Aaric sighed softly.
"Let's just say that me and the inseminated woman are married secretly. We have to lie, ma'am." Aaric looked full of regret.
Winda was silent again.
"Alright then, son," said Winda slowly.
Aaric nodded.
"Oh yes Mom, make sure to find the right woman, because she will give birth to my child so find a woman who deserves to be the mother of my child, make sure also she will shut her mouth after the child is born, I have to pay him a lot so he doesn't open his mouth to anyone else because after my son is born we won't be in touch with him anymore."
Winda nodded slowly.
"I trust everything to you, tell me when everything's ready, and for the doctor, I'll get Doctor Dani, my confidant to take care of everything about that artificial insemination."
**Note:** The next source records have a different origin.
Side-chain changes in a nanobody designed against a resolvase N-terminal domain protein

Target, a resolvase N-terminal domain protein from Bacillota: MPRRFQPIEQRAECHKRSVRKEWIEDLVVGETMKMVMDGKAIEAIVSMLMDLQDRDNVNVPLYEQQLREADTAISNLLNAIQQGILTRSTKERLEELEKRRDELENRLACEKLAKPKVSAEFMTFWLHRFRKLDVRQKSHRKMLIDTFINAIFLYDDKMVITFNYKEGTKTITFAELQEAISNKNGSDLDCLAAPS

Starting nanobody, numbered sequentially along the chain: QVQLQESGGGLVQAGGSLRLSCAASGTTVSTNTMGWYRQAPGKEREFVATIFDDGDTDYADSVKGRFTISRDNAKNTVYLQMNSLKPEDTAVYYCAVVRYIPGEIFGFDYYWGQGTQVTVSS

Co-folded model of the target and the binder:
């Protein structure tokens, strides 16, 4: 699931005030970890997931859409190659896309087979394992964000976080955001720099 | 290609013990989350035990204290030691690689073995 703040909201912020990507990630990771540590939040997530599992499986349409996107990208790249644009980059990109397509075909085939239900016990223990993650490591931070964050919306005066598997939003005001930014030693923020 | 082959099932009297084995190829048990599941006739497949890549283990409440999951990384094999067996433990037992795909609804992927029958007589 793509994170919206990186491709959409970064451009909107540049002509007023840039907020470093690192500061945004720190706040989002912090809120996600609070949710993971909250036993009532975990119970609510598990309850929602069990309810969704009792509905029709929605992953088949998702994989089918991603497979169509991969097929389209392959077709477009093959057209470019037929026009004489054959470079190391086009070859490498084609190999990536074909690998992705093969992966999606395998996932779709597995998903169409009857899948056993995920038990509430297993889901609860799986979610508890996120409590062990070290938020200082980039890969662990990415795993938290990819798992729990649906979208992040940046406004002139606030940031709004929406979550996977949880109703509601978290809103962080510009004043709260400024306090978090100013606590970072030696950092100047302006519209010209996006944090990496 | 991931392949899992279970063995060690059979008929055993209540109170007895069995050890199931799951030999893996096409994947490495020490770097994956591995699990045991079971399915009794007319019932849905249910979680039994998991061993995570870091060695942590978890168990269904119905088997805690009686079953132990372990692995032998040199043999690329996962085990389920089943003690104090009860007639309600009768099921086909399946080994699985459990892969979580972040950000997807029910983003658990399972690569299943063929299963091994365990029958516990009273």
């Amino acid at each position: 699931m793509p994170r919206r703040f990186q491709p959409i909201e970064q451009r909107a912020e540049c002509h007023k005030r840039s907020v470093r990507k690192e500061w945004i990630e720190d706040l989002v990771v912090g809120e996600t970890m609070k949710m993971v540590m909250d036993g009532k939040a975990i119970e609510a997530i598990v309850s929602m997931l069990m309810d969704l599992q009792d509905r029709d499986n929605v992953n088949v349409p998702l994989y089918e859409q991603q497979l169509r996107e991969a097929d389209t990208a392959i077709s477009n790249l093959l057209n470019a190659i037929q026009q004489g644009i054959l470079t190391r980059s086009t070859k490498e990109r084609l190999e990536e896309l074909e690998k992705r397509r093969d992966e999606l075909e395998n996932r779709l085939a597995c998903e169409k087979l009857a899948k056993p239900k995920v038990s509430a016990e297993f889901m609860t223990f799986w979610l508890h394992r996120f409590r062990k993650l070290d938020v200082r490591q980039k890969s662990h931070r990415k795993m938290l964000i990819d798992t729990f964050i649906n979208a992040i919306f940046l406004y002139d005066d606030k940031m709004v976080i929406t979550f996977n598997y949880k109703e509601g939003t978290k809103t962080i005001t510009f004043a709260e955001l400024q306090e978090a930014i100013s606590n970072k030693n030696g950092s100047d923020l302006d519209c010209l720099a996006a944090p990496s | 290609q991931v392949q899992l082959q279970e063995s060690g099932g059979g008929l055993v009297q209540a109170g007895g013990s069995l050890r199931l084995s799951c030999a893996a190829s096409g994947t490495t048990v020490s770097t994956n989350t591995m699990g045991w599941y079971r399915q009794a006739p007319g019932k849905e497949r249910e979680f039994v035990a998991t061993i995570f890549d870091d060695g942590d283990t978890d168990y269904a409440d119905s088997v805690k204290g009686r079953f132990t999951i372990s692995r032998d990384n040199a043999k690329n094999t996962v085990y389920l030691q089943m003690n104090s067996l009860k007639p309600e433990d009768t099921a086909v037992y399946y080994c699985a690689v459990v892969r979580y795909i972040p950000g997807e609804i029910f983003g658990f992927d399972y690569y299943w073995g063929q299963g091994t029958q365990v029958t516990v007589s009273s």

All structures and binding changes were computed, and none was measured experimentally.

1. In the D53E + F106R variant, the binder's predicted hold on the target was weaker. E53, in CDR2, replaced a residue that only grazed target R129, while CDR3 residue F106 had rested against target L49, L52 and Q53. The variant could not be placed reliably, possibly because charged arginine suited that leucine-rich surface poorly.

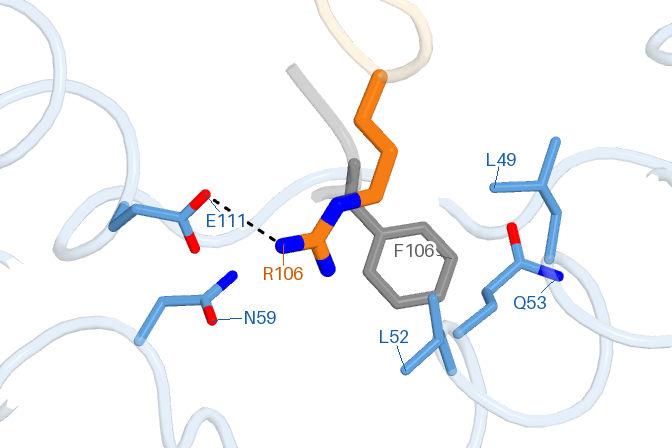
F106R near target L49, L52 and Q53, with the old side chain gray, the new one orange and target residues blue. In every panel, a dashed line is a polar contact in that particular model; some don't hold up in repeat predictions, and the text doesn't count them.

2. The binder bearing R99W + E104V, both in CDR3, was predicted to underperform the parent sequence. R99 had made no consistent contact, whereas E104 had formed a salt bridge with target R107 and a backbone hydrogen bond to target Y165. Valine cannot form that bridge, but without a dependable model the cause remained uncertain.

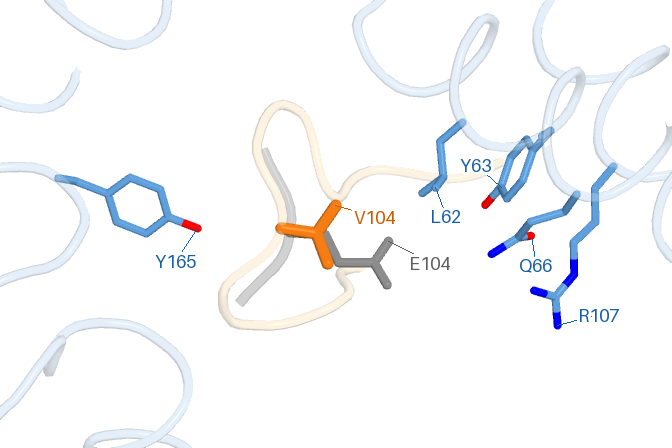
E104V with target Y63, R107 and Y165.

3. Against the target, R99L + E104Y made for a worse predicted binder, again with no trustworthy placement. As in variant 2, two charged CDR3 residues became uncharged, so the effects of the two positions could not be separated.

"Son, I realize what we're about to do is wrong, I know you're forced to accept this mother's idea for grandma's sake, but I hope it's for the best."
Aaric nodded.
"Yes, it's all for Grandma's sake."
***
"How's it?" tanya Winda gently looked at the girl in front of him who had seemed silent from thinking hard.
"May I think about it?" asked the plain girl in a soft and trembling voice.
"of course. But I'll only give you two days because I don't have much time left, I hope you accept it because you're the type of woman I'm looking for."
The girl nodded slowly.
"Alright, I'll be back in two days, but if you wish before the time period I give you runs out and you've made up your mind, please contact me at this number." Winda gave the girl a business card.
The girl received it with slightly trembling hands.
"Think carefully, the fate of this orphanage is now in your hands" said Winda before leaving.
The girl nodded as she lowered her head when Winda left.
Naina Haya's
That's the name Farida gave me, the head of the Orphanage in a baby girl who had just been found because she had been left intentionally by someone in front of the gate of the Orphanage that she was in nineteen years ago.
Like other babies and children who have the same fate where they have to grow up without a biological parent figure beside them, Naina grows up in the Panti neighborhood, cared for and raised with an abundance of affection by Farida and other caretakers.
Days change, time goes on fast, Naina grows into a cute and beautiful little girl, making almost every prospective foster parent who comes to adopt a child fall in love with her, naina is taken several times and adopted by several families, but it is not until three days that they return and return Naina to Farida. All of them have the same reason, because Naina who is constantly crying because she wants to return to Panti, back to Farida's mother who has been considered like her own birth mother.
That's all because the closeness between the two is too attached unlike the other children makes Naina really love Farida and do not want to part with him, he said, likewise with Farida who is actually also very heavy to give Naina to prospective foster parents.
Farida finally makes a decision that if Naina will not be given to anyone else for adoption, she wants Naina to stay in the parlour with her and help her take care of the other children, until finally until the age of now who turned nineteen years old.
---
Naina sits limp under the shade of a tree while looking at a group of orphanage children playing in the field, she recalls the words of Winda's mother, a parlour permanent donor who asked her to be willing to rent out her womb.
"For the sake of the orphanage not to be evicted and closed, for the sake of the Mother who is now sickly, and for the sake of the children so as not to be abandoned, I must accept the offer of the mother of Winda, I must accept the offer of the mother of Winda, because this is the only way out."